TASK BRIEF
Output exactly the lines below, starting with the line that has "The starting nanobody, numbered" and going on through the line that has "structure tokens, strides", both included, and no other lines.

EXTRACTED RECORDS
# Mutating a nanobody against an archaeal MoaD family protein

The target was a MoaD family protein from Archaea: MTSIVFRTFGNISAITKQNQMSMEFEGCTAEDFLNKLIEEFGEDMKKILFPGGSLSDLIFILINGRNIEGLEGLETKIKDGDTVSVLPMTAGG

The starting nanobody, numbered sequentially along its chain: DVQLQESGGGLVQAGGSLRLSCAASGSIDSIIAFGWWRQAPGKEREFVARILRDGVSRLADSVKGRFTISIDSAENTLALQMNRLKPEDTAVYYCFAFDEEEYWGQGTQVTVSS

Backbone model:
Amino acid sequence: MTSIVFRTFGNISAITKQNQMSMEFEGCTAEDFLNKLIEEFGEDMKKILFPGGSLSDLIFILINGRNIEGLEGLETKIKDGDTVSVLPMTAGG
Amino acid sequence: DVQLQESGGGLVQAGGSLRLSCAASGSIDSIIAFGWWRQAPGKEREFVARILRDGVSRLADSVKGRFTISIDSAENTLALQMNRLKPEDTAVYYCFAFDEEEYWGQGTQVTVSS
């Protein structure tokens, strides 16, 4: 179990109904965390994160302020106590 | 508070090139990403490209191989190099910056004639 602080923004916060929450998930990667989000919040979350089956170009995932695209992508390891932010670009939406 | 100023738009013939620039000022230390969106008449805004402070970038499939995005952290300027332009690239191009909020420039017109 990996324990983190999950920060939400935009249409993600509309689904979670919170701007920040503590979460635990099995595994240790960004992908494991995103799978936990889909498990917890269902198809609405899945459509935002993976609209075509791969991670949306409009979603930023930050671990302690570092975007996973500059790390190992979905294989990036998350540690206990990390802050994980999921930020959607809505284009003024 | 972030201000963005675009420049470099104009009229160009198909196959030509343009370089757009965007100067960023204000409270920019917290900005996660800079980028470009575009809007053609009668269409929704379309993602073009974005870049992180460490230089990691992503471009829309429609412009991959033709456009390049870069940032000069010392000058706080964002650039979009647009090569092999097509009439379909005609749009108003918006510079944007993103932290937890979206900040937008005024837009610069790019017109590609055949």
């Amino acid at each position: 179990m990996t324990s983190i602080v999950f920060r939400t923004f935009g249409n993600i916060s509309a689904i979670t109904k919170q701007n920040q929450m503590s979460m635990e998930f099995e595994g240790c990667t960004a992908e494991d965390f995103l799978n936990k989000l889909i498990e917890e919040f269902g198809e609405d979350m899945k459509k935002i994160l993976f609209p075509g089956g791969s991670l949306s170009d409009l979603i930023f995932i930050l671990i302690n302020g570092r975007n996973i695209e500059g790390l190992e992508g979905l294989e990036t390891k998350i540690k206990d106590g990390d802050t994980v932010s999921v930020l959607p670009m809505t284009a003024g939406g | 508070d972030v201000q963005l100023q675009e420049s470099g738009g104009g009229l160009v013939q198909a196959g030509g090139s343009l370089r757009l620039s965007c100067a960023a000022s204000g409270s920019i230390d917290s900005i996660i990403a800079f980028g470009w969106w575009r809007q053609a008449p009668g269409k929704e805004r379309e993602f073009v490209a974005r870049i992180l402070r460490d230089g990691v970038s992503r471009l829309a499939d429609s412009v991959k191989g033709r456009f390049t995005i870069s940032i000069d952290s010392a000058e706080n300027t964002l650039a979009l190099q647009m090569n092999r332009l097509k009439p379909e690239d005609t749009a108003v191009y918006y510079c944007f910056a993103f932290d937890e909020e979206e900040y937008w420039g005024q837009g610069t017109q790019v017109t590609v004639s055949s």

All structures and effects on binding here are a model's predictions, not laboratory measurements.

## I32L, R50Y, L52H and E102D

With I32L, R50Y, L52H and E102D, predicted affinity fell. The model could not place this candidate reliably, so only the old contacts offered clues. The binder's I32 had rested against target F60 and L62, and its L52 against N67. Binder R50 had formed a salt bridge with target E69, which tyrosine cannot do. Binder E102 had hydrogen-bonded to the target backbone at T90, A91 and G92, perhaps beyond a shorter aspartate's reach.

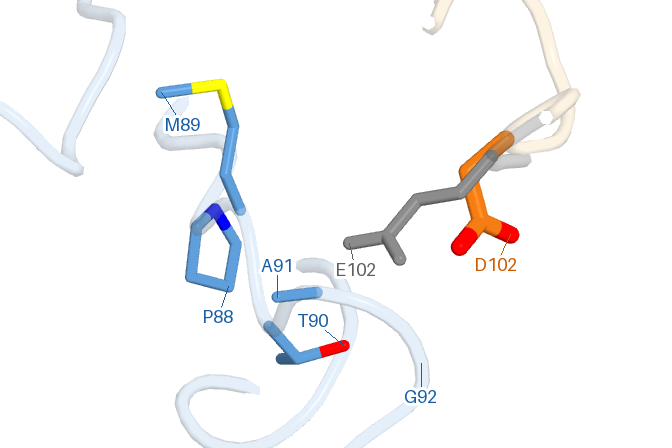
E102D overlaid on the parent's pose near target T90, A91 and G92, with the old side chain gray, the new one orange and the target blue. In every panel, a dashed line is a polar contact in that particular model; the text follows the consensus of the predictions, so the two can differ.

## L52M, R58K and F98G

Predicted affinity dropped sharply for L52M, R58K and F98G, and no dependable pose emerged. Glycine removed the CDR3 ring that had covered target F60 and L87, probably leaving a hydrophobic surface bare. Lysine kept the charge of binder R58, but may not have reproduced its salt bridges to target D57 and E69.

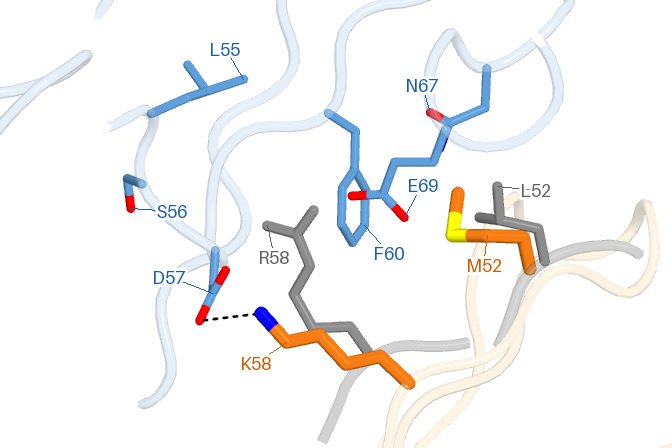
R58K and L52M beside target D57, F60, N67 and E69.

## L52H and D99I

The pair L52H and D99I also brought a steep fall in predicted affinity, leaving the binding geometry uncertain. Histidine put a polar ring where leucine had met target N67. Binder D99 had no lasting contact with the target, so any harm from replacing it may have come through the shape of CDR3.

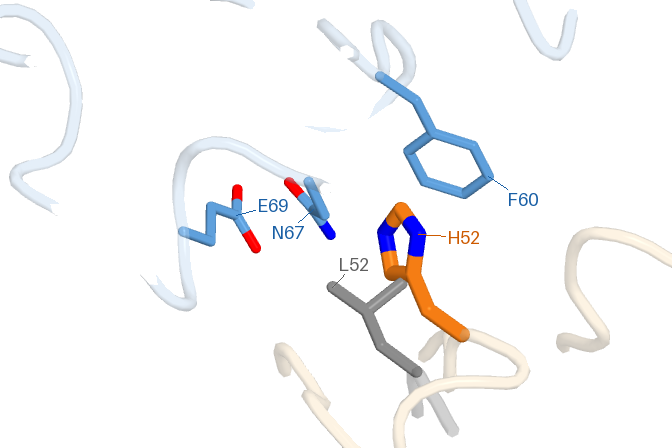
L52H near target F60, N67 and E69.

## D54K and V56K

ANSWER SPACE
The starting nanobody, numbered sequentially along its chain: DVQLQESGGGLVQAGGSLRLSCAASGSIDSIIAFGWWRQAPGKEREFVARILRDGVSRLADSVKGRFTISIDSAENTLALQMNRLKPEDTAVYYCFAFDEEEYWGQGTQVTVSS

Backbone model:
Amino acid sequence: MTSIVFRTFGNISAITKQNQMSMEFEGCTAEDFLNKLIEEFGEDMKKILFPGGSLSDLIFILINGRNIEGLEGLETKIKDGDTVSVLPMTAGG
Amino acid sequence: DVQLQESGGGLVQAGGSLRLSCAASGSIDSIIAFGWWRQAPGKEREFVARILRDGVSRLADSVKGRFTISIDSAENTLALQMNRLKPEDTAVYYCFAFDEEEYWGQGTQVTVSS
């Protein structure tokens, strides 16, 4: 179990109904965390994160302020106590 | 508070090139990403490209191989190099910056004639 602080923004916060929450998930990667989000919040979350089956170009995932695209992508390891932010670009939406 | 100023738009013939620039000022230390969106008449805004402070970038499939995005952290300027332009690239191009909020420039017109 990996324990983190999950920060939400935009249409993600509309689904979670919170701007920040503590979460635990099995595994240790960004992908494991995103799978936990889909498990917890269902198809609405899945459509935002993976609209075509791969991670949306409009979603930023930050671990302690570092975007996973500059790390190992979905294989990036998350540690206990990390802050994980999921930020959607809505284009003024 | 972030201000963005675009420049470099104009009229160009198909196959030509343009370089757009965007100067960023204000409270920019917290900005996660800079980028470009575009809007053609009668269409929704379309993602073009974005870049992180460490230089990691992503471009829309429609412009991959033709456009390049870069940032000069010392000058706080964002650039979009647009090569092999097509009439379909005609749009108003918006510079944007993103932290937890979206900040937008005024837009610069790019017109590609055949």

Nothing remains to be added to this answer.